Метель набирала силу, снег падал плотно. В сторону села, насколько проникал взор, было пустынно и тихо. Даже собаки не лаяли.
Тогда отец Владимир вернулся к дому, где ждал Сергей, осенил его крестным знамением:
– Господь с тобой!
Согнувшись, парень заспешил по дороге в сторону леса, почти неразличимого в снежной замяти.
Священник долго провожал его взглядом, хотел затем пойти к поленнице – печь растопить, но тут же и замер: от леса навстречу Сергею двигалось смутное пятно – кто-то ехал в санях…
Уйти бы святому отцу с крыльца, пока не заметили его из саней, а он, наоборот, снова поспешил за ограду, тревожно пытаясь разглядеть подъезжающих.
Он видел, как парень отпрянул с дороги, бросился бежать и быстро скрылся за косогором.
«Хоть свои, хоть чужие – всё одно плохо, – мелькнуло в голове у священника, –углядели-таки!»

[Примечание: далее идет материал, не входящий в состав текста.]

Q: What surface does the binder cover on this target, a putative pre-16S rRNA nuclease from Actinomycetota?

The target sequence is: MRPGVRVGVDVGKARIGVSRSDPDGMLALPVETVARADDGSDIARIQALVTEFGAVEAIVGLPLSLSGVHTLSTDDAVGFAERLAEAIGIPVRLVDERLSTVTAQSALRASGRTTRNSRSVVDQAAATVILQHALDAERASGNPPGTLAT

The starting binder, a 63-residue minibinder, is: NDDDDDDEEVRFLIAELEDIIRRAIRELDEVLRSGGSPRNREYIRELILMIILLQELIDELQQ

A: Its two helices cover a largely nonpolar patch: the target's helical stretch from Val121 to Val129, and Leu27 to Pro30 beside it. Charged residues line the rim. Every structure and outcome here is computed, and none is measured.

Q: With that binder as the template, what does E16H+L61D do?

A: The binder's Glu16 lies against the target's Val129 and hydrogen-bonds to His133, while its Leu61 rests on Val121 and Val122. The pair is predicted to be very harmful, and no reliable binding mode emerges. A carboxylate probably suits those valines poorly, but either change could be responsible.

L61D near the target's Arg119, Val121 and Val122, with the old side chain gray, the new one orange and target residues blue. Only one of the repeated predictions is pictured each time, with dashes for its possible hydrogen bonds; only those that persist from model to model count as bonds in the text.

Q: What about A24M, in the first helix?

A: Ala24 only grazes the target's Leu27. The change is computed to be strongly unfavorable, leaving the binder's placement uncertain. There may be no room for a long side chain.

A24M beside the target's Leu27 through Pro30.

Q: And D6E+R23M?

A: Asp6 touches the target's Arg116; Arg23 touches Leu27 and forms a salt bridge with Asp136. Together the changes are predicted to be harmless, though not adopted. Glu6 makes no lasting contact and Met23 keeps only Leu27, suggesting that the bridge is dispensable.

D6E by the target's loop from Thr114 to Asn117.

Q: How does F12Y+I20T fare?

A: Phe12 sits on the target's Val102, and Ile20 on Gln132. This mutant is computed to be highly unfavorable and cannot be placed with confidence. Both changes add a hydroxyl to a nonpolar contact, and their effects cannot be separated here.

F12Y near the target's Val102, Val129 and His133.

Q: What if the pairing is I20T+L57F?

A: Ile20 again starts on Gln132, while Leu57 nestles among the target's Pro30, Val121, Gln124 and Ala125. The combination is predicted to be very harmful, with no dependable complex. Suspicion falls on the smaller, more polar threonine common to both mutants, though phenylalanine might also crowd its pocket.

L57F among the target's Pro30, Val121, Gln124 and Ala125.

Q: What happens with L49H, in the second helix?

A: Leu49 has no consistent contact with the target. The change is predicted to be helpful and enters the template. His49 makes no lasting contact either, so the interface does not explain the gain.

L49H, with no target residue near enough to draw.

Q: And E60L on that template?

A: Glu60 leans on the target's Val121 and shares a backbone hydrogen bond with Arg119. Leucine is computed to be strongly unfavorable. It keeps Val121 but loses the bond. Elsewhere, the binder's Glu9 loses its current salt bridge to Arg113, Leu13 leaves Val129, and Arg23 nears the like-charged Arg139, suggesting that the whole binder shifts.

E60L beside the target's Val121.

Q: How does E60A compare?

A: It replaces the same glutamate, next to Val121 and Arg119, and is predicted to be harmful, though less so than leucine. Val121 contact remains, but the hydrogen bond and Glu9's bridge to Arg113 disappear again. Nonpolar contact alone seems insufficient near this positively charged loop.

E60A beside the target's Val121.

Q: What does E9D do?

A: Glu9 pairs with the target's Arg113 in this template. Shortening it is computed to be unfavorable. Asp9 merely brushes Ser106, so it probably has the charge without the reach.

Когда сани с ним поравнялись, он понял, что дела не просто плохи, а очень плохи: сидел в них заведующий сельским клубом Федька Жадков, ярый борец с религиозным дурманом, который однажды поклялся в кружке атеистов, что лично обрежет попу Вознесенскому бороду.
Проезжая мимо, Федька недобро ухмыльнулся, и ни слова не обронив, подхлестнул свою лошадь.
Первой мыслью отца Владимира было податься за Катово болото вслед за Сергеем, но тут же он понял, что нет у него уже сил – бегать зайцем по лесным оврагам, да и не к лицу. Всё в деснице Господней!
Пополудни за старым священником приехали трое милиционеров.
Двое из них оказались местными уроженцами, каждого когда-то отец Владимир даже крестил в своём храме, старшим же с ними был некто из городских. Старик заметил, что у одного из вошедших рука взметнулась, было, снять шапку, да на полпути остановилась. Старший шагнул к столу, бесцеремонно расселся под образами и вдруг, грохнув кулаком по столешнице, заорал:
– Что, сволочь долгогривая, – выблядков кулацких укрываешь?
Отец Владимир отрешённо молчал. Его спокойствие ещё больше взъярило начальника.
– Я эт-та у кого спрашиваю? – сдавленным от ярости голосом просипел тот. – Куда он, вражина, от тебя побежал?
Священник ощутил внутри такое спокойствие, какого желал себе перед смертным часом: ни тени душевного страха, ни телесного трепета. Отвечать что-либо взбешённому милиционеру не хотелось, да не было и смысла.